Вскоре Игнатьев, бледнея и смущаясь, попросил руки Катеньки Голицыной. В ответ, вопреки всем страхам, прозвучало желанное «да». Пара венчалась в русской церкви немецкого города Висбаден. Екатерина Игнатьева стала матерью восьмерых их детей (первый умер в младенчестве), но она никогда не ограничивала свои интересы семейным кругом или светскими успехами. Ее жизнь стала неотделимой частью дела ее мужа. Двери русского посольства в Константинополе были всегда широко открыты. Здесь находили помощь и убежище похищенные девушки, дети-сироты и болгарские повстанцы, которые, снабженные русскими паспортами, отправлялись в Одессу, открылся госпиталь для больных. Во всем этом послу помогала его супруга. Набело, своим тонким изящным почерком, она терпеливо переписывала многие донесения Игнатьева, по форме букв больше напоминавшие острые пики Альп или очертания Кавказского хребта. Кроме того, жена посла щедро занималась благотворительностью – почти все прошения о денежной помощи от женщин, как правило, подавались на ее имя. Вечно деятельная и неутомимая, Катенька Игнатьева и на посольских приемах царила как законодательница тона и вкуса, блистая природной красотой и ювелирными украшениями. После одного из таких светских раутов во дворце персидского посланника в Царьграде Мирзы-Мошин-хана один французский поэт напишет о ней в своей оде: «О царице бала один турок сказал совсем тихо то, о чем думал каждый, но не смел признаться вслух: «Эта женщина может покорить Стамбул одним только словом, одной улыбкой – всю Азию».

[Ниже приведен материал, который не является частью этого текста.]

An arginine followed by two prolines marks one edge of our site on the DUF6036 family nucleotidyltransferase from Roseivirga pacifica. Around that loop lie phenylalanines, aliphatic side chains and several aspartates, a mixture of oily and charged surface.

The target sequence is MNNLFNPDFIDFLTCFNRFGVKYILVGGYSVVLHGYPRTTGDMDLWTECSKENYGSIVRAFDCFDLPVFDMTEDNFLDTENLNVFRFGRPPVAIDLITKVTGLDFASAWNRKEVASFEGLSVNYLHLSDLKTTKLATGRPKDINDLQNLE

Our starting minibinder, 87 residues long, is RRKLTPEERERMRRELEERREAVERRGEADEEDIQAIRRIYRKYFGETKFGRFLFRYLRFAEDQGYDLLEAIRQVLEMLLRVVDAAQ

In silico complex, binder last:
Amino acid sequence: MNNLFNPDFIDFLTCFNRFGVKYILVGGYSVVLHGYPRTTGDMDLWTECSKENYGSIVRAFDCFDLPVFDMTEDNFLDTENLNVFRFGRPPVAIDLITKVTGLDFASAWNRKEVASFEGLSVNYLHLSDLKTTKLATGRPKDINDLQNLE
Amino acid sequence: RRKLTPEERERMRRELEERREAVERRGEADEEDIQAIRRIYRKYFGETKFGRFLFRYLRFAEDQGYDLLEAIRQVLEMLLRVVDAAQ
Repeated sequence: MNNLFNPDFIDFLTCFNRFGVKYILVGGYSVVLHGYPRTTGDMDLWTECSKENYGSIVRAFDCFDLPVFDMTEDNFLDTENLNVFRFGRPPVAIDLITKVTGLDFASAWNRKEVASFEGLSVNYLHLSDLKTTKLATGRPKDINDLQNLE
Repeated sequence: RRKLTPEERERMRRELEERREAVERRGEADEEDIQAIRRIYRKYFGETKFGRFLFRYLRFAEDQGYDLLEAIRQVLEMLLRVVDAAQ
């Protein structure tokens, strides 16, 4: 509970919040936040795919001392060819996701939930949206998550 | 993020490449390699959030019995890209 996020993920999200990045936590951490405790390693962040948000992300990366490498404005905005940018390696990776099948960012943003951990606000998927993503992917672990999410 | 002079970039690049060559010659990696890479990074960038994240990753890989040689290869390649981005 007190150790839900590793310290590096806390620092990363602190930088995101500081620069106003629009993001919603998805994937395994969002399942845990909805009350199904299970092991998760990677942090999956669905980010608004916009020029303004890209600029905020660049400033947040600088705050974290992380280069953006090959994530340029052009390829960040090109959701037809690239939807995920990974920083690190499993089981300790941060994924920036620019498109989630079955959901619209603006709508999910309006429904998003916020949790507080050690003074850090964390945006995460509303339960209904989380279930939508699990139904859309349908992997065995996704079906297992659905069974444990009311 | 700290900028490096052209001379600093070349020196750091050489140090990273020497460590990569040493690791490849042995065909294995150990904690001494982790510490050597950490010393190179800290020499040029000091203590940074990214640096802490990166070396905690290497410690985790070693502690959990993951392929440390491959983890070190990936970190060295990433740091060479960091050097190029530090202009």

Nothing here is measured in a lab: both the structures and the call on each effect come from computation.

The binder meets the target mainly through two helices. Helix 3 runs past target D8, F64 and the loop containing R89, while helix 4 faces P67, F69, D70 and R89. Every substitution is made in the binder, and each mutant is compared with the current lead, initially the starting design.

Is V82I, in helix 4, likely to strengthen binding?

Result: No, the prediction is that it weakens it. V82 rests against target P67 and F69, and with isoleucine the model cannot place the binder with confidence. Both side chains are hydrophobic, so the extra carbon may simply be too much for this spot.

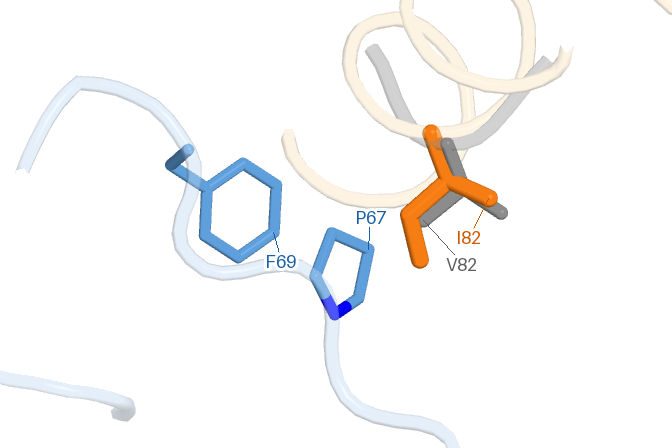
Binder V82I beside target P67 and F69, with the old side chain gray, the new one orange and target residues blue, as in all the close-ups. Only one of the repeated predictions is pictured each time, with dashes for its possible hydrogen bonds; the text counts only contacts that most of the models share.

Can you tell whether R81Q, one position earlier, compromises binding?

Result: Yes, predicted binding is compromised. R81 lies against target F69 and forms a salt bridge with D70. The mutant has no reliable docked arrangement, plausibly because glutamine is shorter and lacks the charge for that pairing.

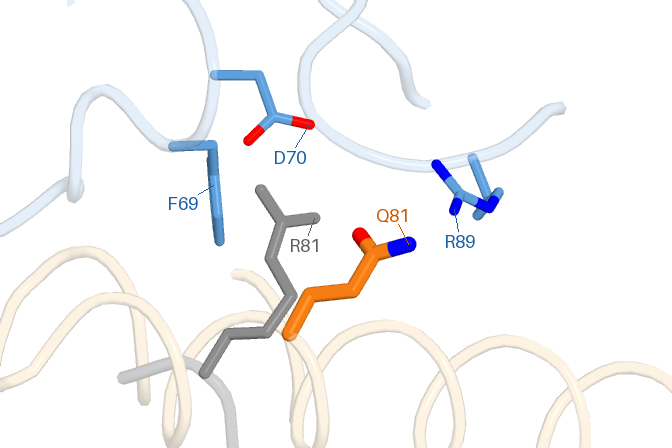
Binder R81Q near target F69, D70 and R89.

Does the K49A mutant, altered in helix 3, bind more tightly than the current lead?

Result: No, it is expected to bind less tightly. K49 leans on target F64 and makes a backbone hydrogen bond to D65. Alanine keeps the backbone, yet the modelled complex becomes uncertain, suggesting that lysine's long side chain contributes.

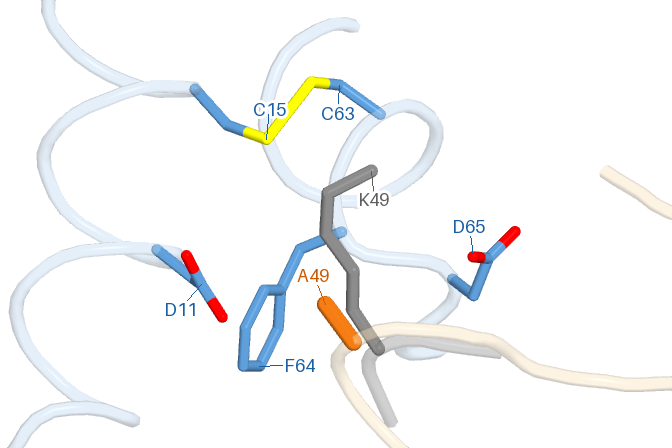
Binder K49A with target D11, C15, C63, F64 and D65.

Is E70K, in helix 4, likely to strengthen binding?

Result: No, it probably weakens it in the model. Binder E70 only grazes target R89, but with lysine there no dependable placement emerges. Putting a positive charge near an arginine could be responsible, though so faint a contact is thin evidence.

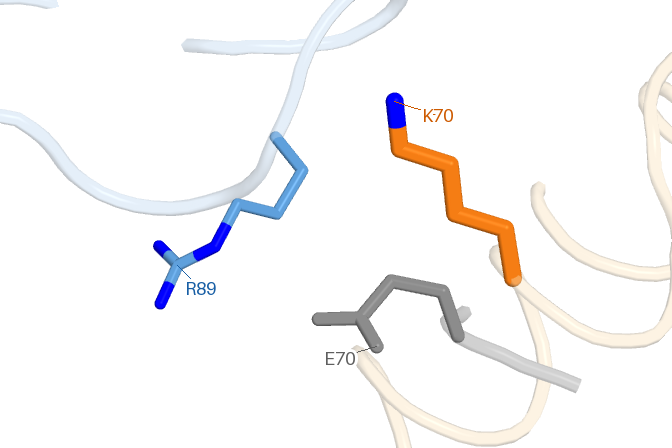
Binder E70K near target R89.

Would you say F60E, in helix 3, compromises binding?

Здесь же, в Стамбуле, совершился переворот в душе Игнатьева. Наш дипломат влюбился в идею освобождения славян. Влюбился, как может влюбиться только обладатель художественной натуры и подлинный романтик. Со временем эта деятельность стала для него неким подобием нравственного обязательства. Подрастающие сыновья нередко наблюдали, как их отец после дневной службы в посольстве прогуливается по двору среди азалий, заложив руки за спину, выслушивая бородатых и усатых посетителей – священников, купцов, матросов, лавочников, крестьян. С наступлением темноты к нему пробирались проходимцы и шпионы всех мастей. В Константинополе, где каждый человек его уровня был на счету, русского посла называли «вице-султаном», а враги – «королем лжи». Многие турецкие министры его боялись и были в его руках, так как Игнатьев был в курсе всех дел стамбульского двора, включая интимные секреты одалисок из султанского сераля.